*** DATA ***

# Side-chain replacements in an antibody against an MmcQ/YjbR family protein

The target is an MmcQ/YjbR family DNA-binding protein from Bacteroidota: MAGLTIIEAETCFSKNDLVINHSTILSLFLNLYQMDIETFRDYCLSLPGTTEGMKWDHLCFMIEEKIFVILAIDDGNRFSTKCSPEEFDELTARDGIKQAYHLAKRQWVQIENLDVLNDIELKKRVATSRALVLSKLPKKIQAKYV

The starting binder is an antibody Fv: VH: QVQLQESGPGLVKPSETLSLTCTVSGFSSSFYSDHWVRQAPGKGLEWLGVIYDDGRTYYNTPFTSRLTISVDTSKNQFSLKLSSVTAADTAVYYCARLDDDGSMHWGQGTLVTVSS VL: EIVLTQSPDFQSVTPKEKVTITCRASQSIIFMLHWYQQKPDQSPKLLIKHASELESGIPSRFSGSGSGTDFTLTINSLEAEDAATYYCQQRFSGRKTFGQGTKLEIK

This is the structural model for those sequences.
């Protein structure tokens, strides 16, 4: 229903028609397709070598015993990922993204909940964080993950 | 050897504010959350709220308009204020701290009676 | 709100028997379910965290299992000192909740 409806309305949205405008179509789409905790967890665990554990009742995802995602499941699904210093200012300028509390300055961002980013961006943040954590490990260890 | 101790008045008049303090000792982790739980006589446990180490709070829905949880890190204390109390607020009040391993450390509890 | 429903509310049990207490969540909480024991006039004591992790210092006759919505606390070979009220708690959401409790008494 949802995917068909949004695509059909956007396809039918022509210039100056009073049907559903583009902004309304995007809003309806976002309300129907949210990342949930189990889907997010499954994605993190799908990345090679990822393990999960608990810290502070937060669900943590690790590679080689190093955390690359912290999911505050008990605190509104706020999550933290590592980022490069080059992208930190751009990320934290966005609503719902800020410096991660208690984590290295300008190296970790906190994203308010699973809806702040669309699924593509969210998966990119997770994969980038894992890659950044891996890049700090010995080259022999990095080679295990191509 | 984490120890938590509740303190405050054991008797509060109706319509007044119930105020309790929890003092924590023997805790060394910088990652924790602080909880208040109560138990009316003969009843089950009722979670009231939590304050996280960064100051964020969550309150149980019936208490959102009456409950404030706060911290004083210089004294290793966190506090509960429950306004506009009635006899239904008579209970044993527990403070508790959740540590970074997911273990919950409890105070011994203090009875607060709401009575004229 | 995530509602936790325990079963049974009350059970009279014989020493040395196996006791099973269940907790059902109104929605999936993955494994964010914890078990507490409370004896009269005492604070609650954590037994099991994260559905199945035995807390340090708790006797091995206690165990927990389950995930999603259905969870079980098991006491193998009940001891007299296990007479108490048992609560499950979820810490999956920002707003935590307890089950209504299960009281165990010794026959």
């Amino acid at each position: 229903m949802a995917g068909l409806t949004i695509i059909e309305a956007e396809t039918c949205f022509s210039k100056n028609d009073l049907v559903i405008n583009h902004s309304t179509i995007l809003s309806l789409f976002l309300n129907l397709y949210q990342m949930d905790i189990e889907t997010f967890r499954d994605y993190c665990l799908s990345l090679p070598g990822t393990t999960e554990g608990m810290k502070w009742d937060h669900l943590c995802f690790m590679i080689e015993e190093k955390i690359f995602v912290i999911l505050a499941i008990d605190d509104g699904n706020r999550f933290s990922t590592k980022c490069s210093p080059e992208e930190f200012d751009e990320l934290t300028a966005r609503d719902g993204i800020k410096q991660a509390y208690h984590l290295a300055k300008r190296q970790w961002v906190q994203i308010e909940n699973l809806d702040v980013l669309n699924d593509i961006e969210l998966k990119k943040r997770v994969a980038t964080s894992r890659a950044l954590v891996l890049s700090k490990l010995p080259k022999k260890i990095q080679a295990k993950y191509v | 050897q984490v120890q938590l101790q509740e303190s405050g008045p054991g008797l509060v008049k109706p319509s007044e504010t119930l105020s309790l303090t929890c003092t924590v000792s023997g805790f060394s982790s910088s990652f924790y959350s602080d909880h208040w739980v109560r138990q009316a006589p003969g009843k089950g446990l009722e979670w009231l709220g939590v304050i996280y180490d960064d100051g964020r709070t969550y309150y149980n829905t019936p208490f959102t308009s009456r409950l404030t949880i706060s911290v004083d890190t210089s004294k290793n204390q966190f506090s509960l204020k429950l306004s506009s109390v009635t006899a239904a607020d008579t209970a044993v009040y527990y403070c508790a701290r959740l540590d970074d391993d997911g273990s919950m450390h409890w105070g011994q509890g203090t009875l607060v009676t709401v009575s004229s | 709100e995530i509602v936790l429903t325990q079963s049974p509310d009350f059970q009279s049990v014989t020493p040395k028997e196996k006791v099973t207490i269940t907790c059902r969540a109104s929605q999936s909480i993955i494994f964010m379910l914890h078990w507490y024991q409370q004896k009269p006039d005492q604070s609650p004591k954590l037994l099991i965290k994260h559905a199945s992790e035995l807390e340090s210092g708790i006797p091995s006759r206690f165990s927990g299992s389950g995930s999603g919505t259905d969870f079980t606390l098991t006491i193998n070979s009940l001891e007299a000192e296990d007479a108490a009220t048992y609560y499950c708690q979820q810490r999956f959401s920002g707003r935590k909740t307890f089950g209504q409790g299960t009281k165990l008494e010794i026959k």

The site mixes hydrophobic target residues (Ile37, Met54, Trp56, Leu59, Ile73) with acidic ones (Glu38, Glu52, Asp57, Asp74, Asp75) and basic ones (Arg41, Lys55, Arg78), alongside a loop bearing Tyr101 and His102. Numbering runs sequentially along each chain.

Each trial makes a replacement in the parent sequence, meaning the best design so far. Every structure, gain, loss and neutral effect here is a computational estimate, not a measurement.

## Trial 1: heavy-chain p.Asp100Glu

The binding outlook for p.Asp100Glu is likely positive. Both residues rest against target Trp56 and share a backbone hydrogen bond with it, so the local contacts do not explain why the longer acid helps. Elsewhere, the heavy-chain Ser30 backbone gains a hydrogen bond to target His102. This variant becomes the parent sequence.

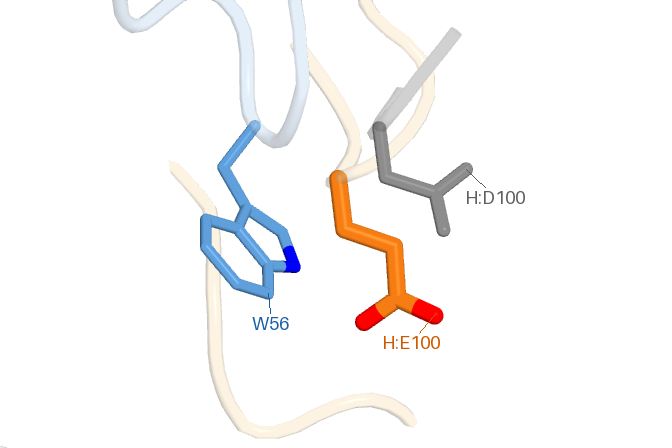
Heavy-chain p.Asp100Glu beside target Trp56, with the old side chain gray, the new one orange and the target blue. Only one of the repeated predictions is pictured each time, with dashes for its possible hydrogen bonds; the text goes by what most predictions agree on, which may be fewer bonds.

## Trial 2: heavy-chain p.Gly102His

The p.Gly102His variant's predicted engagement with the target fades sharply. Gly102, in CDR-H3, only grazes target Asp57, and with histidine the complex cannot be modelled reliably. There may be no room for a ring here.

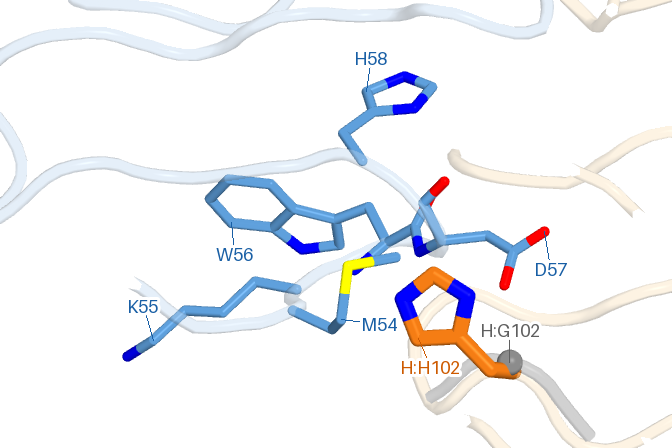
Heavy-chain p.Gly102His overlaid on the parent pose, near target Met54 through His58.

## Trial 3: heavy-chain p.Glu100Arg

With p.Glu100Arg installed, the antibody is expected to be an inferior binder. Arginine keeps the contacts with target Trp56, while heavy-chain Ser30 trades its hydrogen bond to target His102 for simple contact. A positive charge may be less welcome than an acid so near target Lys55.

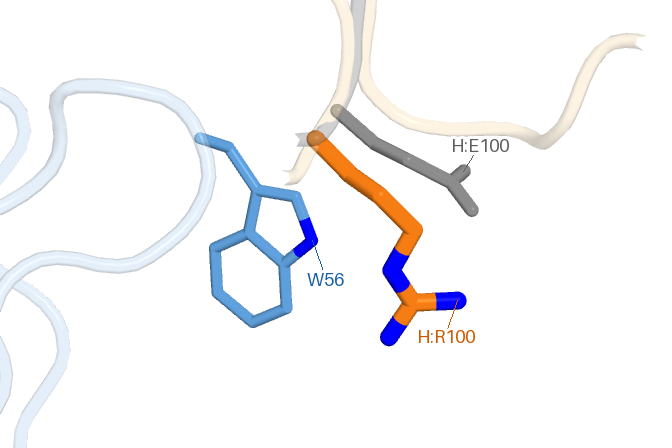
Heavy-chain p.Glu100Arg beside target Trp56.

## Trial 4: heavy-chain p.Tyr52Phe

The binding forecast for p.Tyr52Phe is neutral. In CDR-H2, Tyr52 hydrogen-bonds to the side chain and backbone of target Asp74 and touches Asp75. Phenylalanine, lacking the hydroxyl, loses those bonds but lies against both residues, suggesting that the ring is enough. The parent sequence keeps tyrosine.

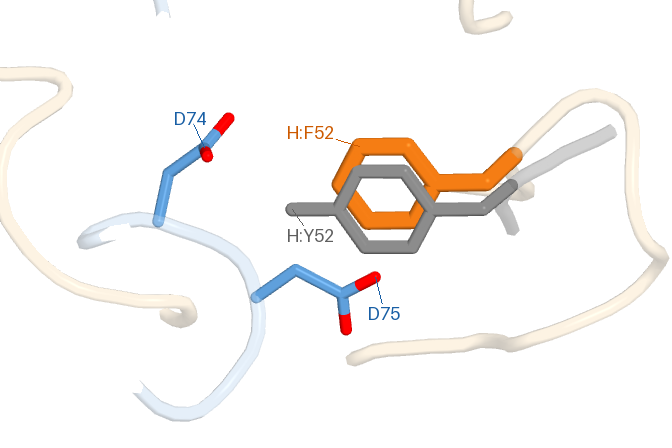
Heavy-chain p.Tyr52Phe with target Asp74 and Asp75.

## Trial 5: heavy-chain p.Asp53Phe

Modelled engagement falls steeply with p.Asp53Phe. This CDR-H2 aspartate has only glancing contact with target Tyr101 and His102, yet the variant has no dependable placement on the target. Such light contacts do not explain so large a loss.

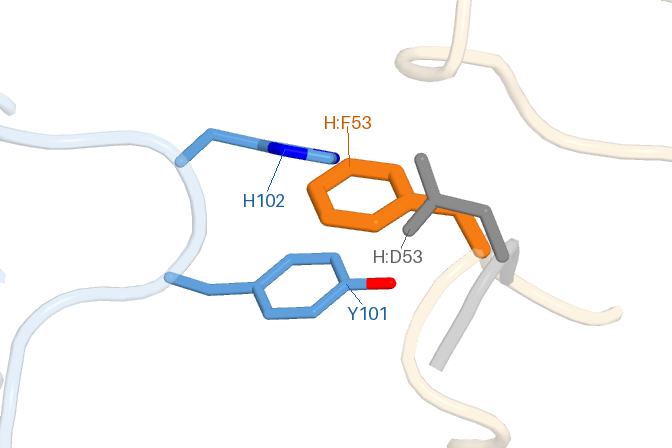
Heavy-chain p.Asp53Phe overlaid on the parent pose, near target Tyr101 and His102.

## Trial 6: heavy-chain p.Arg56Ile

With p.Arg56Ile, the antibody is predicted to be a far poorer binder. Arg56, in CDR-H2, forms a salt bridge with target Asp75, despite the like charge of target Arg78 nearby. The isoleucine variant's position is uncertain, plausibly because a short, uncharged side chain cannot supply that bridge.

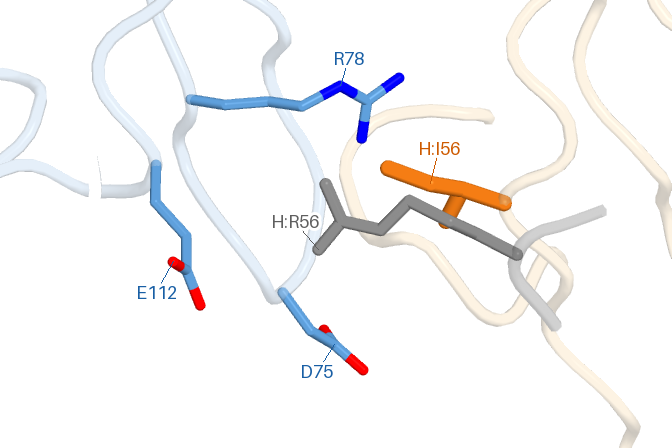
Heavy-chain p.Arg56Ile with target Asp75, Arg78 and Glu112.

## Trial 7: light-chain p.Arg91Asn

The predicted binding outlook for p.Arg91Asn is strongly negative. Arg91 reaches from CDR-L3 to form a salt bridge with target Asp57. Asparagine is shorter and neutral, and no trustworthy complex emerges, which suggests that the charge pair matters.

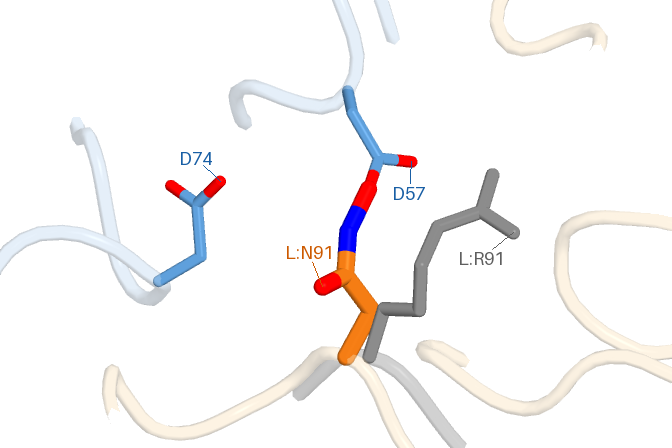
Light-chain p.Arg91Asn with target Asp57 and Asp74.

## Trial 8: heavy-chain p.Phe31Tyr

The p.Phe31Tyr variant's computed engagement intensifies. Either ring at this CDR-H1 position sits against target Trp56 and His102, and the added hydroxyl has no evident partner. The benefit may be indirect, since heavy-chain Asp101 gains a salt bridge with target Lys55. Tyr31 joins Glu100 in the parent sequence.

***
*** DATA ***

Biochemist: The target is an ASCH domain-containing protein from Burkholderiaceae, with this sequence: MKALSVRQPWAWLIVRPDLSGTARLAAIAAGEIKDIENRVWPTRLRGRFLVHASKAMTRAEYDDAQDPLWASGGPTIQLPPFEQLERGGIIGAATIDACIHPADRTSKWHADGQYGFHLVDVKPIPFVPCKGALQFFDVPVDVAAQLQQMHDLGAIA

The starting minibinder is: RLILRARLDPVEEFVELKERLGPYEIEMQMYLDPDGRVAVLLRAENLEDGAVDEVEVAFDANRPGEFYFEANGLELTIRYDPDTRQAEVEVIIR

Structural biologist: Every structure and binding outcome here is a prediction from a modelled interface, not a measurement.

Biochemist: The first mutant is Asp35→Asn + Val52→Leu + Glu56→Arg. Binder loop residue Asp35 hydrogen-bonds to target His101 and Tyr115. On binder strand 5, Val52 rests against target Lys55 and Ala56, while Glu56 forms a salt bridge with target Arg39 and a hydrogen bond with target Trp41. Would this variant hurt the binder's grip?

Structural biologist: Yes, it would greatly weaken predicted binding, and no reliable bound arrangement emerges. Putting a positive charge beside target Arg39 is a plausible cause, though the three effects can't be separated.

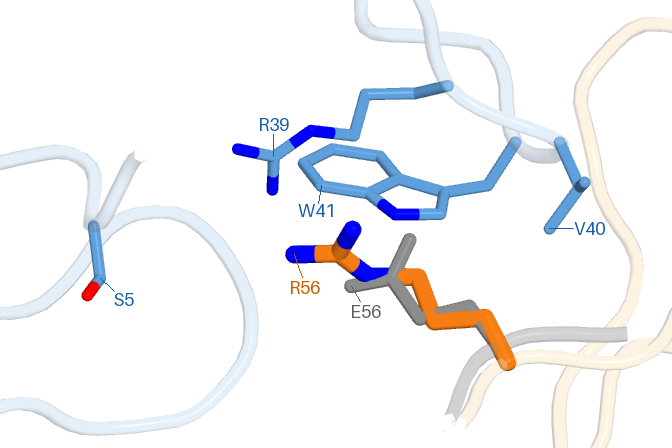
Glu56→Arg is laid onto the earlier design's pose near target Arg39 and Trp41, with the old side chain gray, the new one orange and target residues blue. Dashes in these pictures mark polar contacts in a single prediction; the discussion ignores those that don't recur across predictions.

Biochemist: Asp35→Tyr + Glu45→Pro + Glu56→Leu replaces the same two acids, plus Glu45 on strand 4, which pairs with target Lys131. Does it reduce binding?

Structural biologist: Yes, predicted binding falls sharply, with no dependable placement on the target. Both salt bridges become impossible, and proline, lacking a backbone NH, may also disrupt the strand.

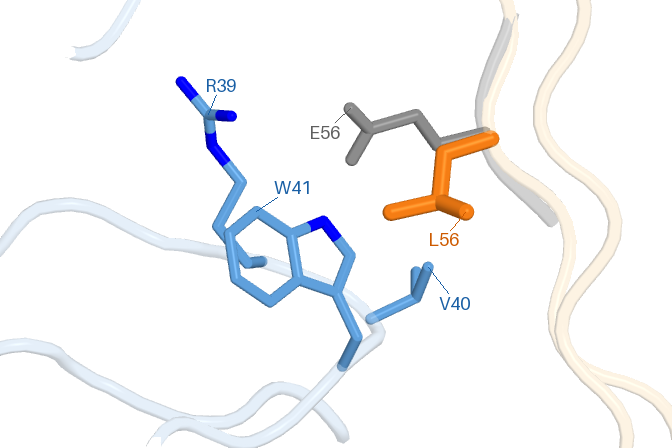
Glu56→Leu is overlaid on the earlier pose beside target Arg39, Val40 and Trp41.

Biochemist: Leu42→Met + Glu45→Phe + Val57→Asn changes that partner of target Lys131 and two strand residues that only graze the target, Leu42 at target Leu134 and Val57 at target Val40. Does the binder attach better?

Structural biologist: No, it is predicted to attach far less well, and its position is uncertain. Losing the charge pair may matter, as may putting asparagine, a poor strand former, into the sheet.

***

**YOUR GOAL**:
All lines holding the word "bonds" must be copied from the data.

**ANSWER BELOW**:
Heavy-chain p.Asp100Glu beside target Trp56, with the old side chain gray, the new one orange and the target blue. Only one of the repeated predictions is pictured each time, with dashes for its possible hydrogen bonds; the text goes by what most predictions agree on, which may be fewer bonds.
The binding forecast for p.Tyr52Phe is neutral. In CDR-H2, Tyr52 hydrogen-bonds to the side chain and backbone of target Asp74 and touches Asp75. Phenylalanine, lacking the hydroxyl, loses those bonds but lies against both residues, suggesting that the ring is enough. The parent sequence keeps tyrosine.
Biochemist: The first mutant is Asp35→Asn + Val52→Leu + Glu56→Arg. Binder loop residue Asp35 hydrogen-bonds to target His101 and Tyr115. On binder strand 5, Val52 rests against target Lys55 and Ala56, while Glu56 forms a salt bridge with target Arg39 and a hydrogen bond with target Trp41. Would this variant hurt the binder's grip?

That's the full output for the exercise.